※本稿は、富坂聰『おそるべき「中国一強」時代』(小学館新書)の一部を再編集したものです。
台湾を取り巻いた「大規模軍事演習」の真意
中国がさらに強大化する中で、その影響を最も大きく受けるのは「台湾」かもしれない。海峡を挟んで長らく対峙してきた台湾は、この巨大な「パワー」とどう渡り合おうとしているのか─―。
2025年が暮れようとする12月29日。中国人民解放軍は、台湾を取り囲むような形で大規模軍事演習「正義使命―2025」を断行した。
中国現地メディアは、演習の理由を「トランプ政権による台湾への武器売却への反発」と説明した。
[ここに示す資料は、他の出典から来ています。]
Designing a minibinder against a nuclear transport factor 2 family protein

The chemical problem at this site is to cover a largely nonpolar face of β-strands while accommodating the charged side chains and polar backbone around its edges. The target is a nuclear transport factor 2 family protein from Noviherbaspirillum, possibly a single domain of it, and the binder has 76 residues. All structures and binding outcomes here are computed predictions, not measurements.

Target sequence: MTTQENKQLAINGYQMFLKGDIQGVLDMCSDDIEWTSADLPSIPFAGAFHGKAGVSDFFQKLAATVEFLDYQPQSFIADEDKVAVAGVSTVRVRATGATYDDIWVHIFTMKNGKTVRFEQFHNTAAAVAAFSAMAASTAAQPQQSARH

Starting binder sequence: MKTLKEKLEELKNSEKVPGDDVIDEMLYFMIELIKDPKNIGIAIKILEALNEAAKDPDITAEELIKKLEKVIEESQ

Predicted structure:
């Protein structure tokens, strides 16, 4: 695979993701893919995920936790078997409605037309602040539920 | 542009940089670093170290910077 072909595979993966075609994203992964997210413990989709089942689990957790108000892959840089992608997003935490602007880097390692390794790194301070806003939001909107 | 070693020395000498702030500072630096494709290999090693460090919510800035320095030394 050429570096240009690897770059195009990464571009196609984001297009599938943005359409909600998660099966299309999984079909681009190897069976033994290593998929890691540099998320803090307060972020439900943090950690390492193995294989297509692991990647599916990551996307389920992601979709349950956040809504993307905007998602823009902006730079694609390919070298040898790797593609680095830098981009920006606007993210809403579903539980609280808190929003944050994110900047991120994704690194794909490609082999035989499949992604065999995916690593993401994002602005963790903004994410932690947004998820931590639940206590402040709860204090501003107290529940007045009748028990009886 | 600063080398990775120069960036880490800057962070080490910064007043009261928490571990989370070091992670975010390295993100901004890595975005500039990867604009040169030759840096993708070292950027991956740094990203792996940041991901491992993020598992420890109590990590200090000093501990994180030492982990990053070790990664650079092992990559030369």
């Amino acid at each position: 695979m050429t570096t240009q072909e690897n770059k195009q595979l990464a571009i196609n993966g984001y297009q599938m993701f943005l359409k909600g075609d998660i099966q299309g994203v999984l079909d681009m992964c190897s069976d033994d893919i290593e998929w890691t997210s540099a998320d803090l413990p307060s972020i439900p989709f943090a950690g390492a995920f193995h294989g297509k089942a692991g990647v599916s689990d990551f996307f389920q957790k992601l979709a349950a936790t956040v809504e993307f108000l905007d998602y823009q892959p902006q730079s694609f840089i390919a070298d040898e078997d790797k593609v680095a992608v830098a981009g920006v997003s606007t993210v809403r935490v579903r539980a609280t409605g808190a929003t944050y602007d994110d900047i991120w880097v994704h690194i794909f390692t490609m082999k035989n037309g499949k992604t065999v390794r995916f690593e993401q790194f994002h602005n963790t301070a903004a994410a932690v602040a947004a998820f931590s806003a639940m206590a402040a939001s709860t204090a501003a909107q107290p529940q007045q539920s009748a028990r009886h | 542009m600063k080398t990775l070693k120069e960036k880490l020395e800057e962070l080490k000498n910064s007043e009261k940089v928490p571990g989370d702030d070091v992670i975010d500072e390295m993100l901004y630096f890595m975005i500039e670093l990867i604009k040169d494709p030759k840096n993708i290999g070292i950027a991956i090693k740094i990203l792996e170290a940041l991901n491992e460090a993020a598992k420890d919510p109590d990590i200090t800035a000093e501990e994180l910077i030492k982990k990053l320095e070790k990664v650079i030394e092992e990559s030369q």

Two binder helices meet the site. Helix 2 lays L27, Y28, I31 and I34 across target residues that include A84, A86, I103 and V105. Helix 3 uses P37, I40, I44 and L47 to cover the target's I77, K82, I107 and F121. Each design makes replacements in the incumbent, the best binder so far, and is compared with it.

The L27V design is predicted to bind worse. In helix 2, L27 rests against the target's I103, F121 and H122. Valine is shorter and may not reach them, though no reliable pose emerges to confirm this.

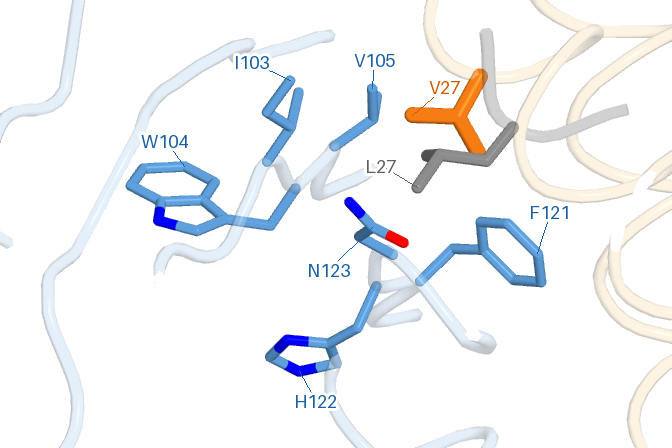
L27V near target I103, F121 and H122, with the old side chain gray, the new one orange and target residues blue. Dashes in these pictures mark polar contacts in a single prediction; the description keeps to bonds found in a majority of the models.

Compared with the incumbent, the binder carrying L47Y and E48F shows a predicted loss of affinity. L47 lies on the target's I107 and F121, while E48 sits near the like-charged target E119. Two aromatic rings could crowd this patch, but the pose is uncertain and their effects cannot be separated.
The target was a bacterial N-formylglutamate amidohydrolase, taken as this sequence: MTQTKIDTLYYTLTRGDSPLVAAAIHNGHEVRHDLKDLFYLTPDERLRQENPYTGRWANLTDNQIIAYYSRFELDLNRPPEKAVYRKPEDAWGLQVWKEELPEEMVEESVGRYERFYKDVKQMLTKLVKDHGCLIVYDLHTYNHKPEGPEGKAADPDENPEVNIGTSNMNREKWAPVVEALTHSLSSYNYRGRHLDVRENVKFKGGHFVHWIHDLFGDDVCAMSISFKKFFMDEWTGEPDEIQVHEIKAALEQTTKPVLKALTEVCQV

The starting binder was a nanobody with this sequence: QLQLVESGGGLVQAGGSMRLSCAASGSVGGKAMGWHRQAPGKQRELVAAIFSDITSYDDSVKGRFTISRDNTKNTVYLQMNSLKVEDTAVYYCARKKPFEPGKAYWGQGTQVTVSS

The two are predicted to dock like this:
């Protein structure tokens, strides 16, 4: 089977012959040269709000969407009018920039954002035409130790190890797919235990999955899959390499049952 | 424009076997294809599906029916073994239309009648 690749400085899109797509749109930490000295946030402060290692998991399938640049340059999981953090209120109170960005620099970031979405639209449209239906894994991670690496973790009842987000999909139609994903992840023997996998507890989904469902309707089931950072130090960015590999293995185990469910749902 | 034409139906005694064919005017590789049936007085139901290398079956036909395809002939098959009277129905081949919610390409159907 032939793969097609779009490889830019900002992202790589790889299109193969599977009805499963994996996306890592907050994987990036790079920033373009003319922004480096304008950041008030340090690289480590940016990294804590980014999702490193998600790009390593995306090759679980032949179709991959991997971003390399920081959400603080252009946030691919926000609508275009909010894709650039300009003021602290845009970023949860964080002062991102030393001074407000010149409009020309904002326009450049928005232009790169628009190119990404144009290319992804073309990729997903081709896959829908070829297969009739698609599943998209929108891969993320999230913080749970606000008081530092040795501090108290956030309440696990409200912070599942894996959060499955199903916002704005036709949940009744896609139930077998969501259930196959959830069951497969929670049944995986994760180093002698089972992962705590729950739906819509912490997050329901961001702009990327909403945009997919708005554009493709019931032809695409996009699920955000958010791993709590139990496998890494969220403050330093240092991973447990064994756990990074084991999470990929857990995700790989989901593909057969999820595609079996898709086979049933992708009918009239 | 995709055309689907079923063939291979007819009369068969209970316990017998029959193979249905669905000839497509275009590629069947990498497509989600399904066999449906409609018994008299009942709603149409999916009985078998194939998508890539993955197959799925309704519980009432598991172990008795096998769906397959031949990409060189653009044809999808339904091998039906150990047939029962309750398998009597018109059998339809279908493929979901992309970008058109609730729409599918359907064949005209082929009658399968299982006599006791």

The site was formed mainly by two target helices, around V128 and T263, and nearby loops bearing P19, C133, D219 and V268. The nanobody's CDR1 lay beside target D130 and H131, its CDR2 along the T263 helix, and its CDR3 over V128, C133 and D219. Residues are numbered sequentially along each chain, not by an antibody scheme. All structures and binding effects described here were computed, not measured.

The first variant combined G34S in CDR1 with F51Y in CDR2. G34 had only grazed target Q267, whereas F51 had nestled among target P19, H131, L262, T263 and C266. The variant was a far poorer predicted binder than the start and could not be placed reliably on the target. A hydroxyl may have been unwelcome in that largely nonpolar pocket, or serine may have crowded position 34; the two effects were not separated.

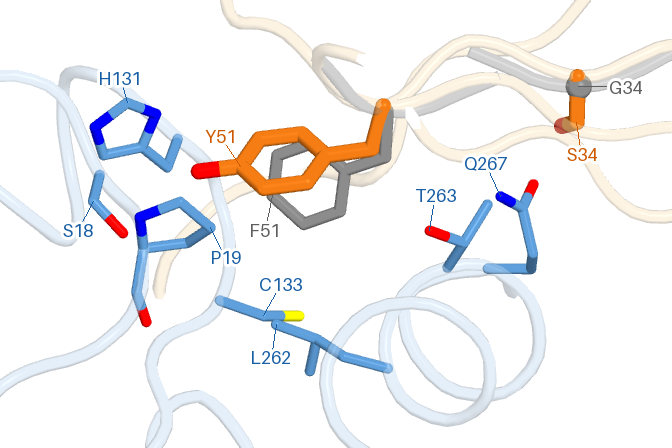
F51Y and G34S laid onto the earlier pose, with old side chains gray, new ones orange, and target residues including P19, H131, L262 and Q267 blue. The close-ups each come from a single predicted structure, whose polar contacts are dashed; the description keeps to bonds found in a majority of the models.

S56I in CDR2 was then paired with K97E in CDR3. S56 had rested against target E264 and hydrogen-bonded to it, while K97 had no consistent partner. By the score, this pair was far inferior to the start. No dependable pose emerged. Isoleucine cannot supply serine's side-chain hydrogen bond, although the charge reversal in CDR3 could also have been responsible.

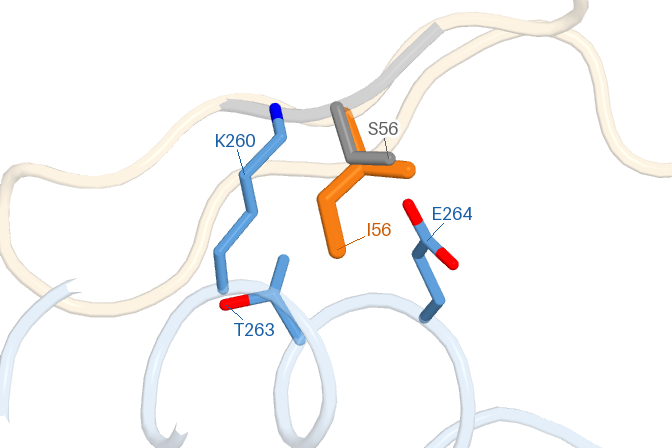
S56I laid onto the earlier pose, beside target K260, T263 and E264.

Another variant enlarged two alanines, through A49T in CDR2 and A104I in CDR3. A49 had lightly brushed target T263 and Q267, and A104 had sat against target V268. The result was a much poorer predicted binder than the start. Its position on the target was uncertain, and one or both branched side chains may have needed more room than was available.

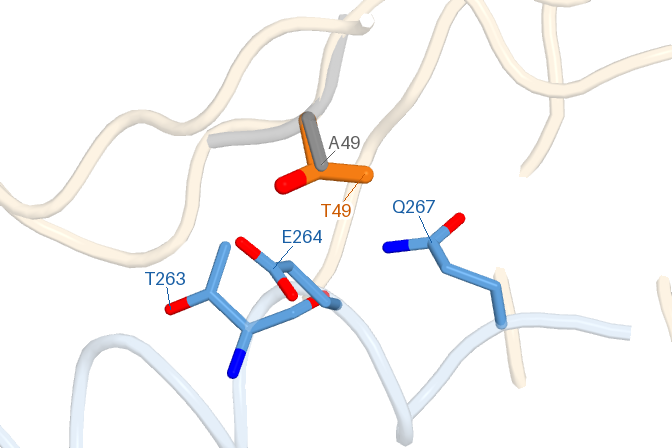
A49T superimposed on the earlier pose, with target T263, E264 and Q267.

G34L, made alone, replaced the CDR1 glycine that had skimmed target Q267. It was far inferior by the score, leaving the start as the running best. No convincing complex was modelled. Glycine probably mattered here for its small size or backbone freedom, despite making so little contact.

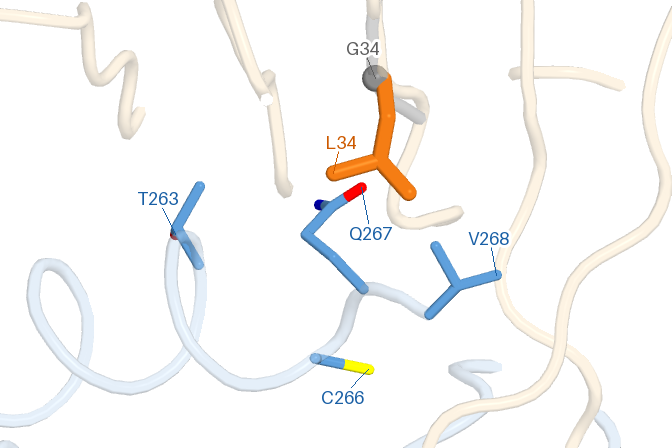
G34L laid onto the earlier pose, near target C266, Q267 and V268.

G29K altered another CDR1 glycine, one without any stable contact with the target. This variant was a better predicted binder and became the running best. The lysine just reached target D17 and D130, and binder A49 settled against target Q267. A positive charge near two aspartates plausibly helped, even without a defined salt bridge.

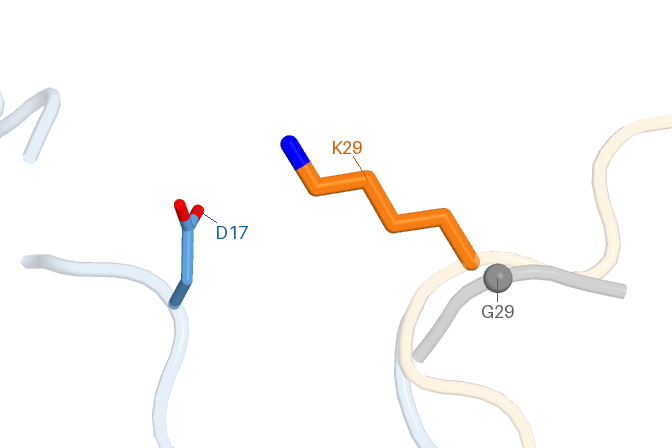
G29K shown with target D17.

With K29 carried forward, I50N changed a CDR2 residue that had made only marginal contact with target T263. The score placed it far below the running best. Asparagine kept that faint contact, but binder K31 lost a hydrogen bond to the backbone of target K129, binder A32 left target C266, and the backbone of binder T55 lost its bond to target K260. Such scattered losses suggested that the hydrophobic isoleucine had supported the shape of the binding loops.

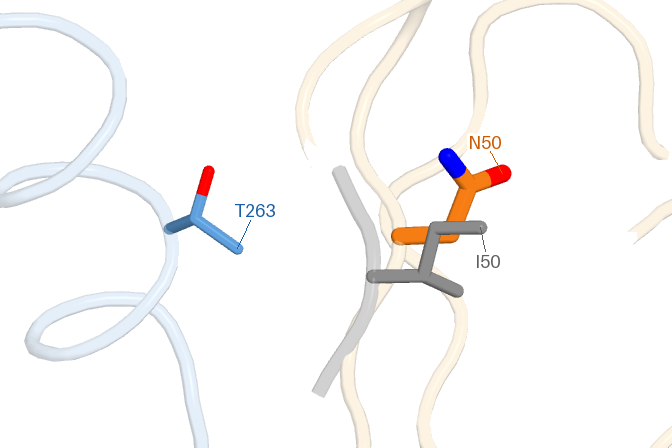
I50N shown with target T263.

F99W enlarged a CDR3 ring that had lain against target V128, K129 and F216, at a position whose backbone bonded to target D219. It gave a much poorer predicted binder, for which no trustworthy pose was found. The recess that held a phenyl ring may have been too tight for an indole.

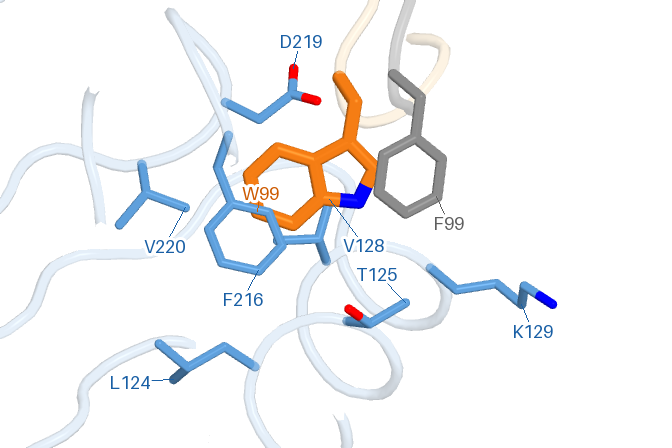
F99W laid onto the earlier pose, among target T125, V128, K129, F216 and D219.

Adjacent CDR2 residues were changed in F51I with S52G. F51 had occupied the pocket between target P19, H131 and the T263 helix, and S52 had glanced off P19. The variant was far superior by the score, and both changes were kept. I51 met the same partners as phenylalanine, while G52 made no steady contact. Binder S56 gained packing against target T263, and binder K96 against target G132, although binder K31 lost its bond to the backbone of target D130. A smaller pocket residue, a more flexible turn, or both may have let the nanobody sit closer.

実際、中国が問題視した台湾への武器の売却は総額約111億ドル(約1兆7205億円/2025年12月承認)で、過去最大の規模に膨らんでいた。とはいえ、演習には計画が必要であり、情勢の変化に即応したとは考えにくい。
あらかじめ準備を整えていた演習に、理由とタイミングを与えたのが武器売却だと考えるべきだろう。そして、そこには日本を牽制する意図も含まれていたはずだ。
この「正義使命―2025」演習には、中国人民解放軍東部戦区を中心に、陸海空、ロケット軍など全ての軍種が動員された。演習が行われたエリアは台湾海峡から台湾島の北部、南西部、南東部、東部の海域までをカバーしており、ドローンなど無人兵器の質と量は圧倒的で、宇宙(人工衛星など)との連携を含めた隙のない作戦をイメージさせた。
無人機映像が映した台湾の「焦り」
過去の演習にも増して台湾への圧力が強まっていることは、中国の軍事専門家の「どんどん台湾島に近づいている」(CCTV)との指摘からも伝わってくる。台湾で暮らす人々にとって心穏やかでなかったのは、中国軍の無人機が撮影した台湾のシンボル、「台北101」の映像が、これ見よがしに公開されたことだった。
101階建ての高層ビル「台北101」は、かつては世界一高いビルとされ、現在も台北のシンボルである。そのランドマークを中国軍の無人機のカメラがとらえたということは、「いつでも破壊できる」とのメッセージとなる。
台湾では、中国側が「台北101」の映像を公開した直後から、ネット上に「フェイク」「AI生成画像」との書き込みがあふれ、論争が巻き起こった。映像の真偽はさておき、ネット上で繰り広げられた中台の応酬を見ていて痛感させられたのは、台湾側の「焦り」と「守勢」だった。その力関係はもはやアメリカの存在が背後にあろうとなかろうと変わらないのかもしれない、と。
とくに今回、アメリカが台湾へ売却しようとする武器のメニューと重ねて考えると、台湾海峡における力関係に重大な変化が起きていることがよく伝わってくるのだ。